Of course not all Poles act that way, but it's usually the ones who are less intelligent and greedy for money to show off their friends and relatives in Poland what they have. And once they get situated in Chicago amongst other Poles, they don't need to learn English anymore.

But I have noticed the same pattern over and over with Poles coming to the US.
ShortHairThug  - | 1101  
6 Dec 2009 /  #86
Perhaps my comment was uncalled for especially on a public forum, but your comments and reasoning is immature. Given the position you hold at the place of your employment you should have know better than let your emotions and personal life choices dictate your ability to make sound decisions on behalf and in the best interest of the employer. You are unfit to hold such position in the first place. What you describe as acts of kindness and friendship can only be viewed as playing favoritism to one particular group simply because you like the girl. Even this so called act of kindness as it was described by you was not a selfish act but rather a sinister plot on your behalf hoping to get something in return. The girl, even willing to bribe her friends and grant them favors to get what you wanted. Believe it or not but this is not professional behavior or that of someone who is mature and rational.

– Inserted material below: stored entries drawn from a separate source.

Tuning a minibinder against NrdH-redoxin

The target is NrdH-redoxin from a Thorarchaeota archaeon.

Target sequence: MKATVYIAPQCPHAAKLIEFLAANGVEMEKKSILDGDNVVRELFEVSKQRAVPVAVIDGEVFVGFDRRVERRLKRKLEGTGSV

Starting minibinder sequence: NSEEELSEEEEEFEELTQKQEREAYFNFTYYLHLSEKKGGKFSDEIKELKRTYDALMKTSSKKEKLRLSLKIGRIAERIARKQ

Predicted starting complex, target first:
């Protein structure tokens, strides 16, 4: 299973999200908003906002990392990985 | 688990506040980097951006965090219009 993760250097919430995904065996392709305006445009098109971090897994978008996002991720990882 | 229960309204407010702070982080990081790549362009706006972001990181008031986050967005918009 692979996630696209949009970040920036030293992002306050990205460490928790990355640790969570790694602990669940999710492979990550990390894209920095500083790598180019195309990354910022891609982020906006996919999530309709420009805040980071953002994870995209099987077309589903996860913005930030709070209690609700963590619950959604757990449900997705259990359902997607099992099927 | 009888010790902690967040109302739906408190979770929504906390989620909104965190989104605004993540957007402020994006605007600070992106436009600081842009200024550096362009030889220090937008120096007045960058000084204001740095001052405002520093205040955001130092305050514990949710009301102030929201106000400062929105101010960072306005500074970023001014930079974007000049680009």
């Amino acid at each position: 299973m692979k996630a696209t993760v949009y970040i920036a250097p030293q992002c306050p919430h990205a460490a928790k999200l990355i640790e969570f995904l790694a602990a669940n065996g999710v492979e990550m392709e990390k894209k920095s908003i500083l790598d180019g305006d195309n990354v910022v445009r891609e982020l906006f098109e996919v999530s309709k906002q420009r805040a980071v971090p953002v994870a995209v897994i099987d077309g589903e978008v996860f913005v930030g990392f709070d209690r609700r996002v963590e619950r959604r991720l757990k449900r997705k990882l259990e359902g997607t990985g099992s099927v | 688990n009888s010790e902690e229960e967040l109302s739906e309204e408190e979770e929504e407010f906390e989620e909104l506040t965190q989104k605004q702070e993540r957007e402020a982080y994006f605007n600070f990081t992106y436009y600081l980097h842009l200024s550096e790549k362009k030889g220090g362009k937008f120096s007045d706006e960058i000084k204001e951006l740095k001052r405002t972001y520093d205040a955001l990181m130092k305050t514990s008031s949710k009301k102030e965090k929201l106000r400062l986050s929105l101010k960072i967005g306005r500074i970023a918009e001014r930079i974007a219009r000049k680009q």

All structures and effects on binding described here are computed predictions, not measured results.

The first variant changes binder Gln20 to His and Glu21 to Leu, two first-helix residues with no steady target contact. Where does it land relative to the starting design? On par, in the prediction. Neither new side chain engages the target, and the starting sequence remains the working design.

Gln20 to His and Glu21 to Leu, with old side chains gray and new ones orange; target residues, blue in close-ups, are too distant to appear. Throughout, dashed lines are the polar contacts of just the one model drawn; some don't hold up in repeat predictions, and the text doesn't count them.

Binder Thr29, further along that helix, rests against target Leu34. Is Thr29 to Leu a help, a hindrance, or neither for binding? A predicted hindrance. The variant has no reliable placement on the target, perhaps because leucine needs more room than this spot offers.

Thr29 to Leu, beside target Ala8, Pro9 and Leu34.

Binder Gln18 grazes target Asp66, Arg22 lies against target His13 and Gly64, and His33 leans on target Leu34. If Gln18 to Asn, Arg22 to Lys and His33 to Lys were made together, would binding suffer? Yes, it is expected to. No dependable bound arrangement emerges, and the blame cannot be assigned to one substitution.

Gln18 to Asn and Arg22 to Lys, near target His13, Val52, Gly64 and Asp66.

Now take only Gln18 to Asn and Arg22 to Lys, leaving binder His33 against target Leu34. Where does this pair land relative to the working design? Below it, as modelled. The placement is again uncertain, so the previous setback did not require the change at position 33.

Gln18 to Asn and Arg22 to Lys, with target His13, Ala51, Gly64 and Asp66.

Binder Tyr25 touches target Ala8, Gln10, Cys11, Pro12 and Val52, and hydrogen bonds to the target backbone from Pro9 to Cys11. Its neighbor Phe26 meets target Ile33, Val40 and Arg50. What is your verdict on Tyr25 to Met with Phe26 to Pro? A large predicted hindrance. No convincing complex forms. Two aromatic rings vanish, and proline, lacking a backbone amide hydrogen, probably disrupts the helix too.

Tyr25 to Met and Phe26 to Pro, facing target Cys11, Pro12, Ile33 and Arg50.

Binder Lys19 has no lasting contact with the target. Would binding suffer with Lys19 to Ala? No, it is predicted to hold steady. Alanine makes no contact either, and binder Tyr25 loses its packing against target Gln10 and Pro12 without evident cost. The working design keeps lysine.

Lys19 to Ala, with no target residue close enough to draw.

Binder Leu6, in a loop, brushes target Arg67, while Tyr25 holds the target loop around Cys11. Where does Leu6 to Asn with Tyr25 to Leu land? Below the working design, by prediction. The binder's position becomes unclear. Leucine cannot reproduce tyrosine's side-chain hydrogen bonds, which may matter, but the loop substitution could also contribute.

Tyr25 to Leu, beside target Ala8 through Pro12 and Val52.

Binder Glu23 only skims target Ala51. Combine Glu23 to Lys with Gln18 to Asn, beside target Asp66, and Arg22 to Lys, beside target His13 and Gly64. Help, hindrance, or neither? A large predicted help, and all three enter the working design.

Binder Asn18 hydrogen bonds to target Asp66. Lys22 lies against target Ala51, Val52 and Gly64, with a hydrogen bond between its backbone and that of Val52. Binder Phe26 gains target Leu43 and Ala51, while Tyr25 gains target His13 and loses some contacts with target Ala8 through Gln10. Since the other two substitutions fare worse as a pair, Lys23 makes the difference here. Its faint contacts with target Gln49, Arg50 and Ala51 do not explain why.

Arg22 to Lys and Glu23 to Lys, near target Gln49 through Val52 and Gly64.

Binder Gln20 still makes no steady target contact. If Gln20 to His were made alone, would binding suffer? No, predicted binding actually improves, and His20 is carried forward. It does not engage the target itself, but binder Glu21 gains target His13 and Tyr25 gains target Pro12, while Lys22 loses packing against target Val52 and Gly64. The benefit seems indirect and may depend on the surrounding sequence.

You were and still are willing to use your position for personal gain (read revenge). Those are all signs of a derange mind, not of someone who takes pride in his work, being professional no matter how minuscule his position is, one that keeps his personal life separate from that of business. Where is your impartiality, objectivity and ability to evaluate any given situation on individual basis? You let your feelings do the thinking for you. Since when a relationship that went sour is a national trait for any group of people and how you can make that connection is beyond me. Perhaps you were wronged by someone but that’s no excuse to blame entire group of people. In time your personal feelings expended this hatred of perceived wrong to entire nationality, judging from the title of this thread. Does this sound rational to you?

Since you asked the question opinions were given, yet you still pick and choose the ones you like while dismissing the ones you don’t like. Given the fact you decided to have this discussion on an open forum you open yourself to all kinds of criticism so perhaps you should grow a thicker skin before starting these topics. In conclusion; I can honestly say you have a lot to learn about relationships, mature behavior and professionalism. Try to keep them separate.

Since I take offense to what you have said perhaps I should start a thread how inconsiderate and stock up the Brits are, surely this must be a national trait.
pawian  221 | 26036  
6 Dec 2009 /  #87
Why are Polish people so ruthless?

We were made so by our geopolitical situation. Trying to survive between Germans and Russians taught us ruthlessness.